#### DATA PROVIDED
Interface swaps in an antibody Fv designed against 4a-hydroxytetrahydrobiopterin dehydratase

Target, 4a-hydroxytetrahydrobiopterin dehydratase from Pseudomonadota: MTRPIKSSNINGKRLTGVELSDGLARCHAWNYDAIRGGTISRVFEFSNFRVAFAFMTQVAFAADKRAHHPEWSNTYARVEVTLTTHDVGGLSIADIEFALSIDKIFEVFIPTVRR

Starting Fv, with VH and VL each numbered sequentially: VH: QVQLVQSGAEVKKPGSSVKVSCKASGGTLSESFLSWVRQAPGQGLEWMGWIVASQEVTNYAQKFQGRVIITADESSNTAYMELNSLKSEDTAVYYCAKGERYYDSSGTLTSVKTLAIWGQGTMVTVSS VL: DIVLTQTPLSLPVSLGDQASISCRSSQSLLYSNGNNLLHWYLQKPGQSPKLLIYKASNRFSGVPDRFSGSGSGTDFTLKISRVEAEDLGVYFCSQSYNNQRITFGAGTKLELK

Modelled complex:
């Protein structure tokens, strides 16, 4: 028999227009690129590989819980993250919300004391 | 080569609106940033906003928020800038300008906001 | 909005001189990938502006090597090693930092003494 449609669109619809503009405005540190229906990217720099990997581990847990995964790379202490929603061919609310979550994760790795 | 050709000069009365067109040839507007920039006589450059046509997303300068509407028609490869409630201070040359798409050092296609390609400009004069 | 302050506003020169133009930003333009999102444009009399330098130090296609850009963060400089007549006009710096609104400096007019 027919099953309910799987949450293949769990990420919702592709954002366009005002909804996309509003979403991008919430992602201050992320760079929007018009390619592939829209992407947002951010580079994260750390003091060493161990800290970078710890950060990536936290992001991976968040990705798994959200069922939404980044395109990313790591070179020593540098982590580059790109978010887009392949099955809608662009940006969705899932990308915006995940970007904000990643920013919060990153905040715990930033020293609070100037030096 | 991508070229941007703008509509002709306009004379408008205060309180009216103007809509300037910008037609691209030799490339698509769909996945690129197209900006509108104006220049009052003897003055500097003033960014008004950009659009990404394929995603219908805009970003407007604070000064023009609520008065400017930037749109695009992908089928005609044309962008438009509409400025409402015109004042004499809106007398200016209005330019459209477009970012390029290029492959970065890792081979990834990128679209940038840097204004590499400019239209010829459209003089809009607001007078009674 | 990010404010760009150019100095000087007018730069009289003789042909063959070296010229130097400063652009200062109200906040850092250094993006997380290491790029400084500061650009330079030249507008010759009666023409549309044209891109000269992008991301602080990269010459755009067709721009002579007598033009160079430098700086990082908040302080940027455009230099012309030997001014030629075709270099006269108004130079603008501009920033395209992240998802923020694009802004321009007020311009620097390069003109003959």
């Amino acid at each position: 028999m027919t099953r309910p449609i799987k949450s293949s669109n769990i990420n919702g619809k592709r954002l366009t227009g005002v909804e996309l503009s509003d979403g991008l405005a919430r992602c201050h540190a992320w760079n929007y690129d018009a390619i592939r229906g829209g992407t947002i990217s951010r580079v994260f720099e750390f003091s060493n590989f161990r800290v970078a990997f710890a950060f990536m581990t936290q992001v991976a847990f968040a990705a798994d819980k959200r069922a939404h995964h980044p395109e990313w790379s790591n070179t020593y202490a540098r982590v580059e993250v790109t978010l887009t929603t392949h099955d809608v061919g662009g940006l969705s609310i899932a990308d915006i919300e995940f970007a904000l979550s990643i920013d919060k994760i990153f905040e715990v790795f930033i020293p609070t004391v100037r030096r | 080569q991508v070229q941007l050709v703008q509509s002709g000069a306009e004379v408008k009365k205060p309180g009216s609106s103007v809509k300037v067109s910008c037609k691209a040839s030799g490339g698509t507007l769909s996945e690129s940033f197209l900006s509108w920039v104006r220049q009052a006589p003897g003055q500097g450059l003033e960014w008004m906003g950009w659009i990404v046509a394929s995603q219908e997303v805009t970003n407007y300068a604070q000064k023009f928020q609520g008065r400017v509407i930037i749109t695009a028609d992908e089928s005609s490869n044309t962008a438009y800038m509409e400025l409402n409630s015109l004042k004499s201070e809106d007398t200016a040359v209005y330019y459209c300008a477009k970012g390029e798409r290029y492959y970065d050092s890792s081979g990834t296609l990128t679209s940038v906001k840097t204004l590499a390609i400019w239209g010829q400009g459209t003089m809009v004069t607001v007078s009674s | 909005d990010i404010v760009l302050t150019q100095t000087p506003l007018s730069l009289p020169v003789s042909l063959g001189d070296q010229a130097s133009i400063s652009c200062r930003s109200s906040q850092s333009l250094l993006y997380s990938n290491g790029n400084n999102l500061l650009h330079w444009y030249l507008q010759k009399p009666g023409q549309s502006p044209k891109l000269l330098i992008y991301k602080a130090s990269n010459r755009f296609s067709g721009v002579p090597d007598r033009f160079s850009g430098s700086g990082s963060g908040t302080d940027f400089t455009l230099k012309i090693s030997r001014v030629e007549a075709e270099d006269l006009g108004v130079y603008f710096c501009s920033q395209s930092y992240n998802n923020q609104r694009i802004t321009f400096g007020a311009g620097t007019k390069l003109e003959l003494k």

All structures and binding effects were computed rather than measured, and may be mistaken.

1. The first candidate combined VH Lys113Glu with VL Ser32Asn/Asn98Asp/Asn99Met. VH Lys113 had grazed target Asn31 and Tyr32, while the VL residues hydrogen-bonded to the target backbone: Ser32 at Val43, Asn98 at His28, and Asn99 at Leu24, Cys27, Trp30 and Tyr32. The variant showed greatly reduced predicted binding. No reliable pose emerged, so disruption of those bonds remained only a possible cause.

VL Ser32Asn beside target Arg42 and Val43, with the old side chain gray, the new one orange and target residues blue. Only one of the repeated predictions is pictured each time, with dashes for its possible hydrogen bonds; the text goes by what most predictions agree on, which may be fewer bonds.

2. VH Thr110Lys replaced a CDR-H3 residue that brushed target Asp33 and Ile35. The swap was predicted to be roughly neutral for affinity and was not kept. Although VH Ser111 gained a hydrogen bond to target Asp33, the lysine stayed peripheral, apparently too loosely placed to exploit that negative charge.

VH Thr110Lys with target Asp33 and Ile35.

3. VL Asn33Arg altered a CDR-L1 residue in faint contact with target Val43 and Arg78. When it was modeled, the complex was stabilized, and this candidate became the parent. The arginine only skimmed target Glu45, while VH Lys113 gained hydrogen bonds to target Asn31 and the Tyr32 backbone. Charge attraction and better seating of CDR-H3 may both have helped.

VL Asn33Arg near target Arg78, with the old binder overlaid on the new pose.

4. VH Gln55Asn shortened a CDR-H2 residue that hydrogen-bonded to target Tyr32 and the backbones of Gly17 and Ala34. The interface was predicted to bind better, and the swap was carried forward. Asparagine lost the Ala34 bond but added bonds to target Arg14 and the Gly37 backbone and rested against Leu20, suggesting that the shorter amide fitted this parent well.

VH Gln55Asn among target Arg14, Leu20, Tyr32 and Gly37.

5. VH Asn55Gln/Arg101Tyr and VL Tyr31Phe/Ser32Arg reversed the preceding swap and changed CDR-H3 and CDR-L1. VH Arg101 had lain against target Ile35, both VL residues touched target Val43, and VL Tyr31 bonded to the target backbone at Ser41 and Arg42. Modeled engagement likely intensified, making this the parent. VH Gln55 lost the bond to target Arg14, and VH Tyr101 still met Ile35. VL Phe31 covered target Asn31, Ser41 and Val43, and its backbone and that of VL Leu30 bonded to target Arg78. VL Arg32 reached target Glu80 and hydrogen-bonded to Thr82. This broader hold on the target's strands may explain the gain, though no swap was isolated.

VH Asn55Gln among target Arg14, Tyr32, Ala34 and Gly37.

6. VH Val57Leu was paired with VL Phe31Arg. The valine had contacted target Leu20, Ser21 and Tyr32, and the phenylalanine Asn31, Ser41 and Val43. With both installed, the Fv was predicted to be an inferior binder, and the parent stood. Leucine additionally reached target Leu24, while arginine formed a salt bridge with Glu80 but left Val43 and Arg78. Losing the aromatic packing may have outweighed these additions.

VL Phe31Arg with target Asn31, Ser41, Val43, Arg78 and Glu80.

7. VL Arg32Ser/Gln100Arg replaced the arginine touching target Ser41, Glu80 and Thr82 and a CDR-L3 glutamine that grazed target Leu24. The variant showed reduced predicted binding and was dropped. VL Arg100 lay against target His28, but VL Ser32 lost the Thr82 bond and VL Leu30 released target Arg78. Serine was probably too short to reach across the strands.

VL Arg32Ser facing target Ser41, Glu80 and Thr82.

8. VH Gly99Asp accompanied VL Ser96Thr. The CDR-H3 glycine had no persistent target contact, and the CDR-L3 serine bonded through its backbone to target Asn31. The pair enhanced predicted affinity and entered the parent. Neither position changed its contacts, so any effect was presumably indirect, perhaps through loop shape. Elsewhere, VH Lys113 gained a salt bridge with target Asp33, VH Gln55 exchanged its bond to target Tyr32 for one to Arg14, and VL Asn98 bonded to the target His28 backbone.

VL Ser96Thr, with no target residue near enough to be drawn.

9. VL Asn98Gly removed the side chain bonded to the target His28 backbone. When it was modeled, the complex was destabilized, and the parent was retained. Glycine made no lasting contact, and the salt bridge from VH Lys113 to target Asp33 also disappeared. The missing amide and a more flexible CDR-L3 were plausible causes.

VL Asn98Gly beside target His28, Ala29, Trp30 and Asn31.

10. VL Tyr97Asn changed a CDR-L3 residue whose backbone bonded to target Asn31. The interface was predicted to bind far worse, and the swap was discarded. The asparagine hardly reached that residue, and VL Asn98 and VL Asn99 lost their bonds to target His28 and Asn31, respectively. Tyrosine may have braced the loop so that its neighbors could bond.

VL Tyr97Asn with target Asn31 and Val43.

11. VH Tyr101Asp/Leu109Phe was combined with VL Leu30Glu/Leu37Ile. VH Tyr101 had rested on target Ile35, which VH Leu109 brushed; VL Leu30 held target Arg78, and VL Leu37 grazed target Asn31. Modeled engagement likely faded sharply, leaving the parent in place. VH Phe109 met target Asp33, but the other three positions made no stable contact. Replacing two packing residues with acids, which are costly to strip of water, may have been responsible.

#### ASSIGNMENT
Search the data above for lines holding "near" and copy each of them.

#### EXERCISE SOLUTION
VL Asn33Arg near target Arg78, with the old binder overlaid on the new pose.
VL Ser96Thr, with no target residue near enough to be drawn.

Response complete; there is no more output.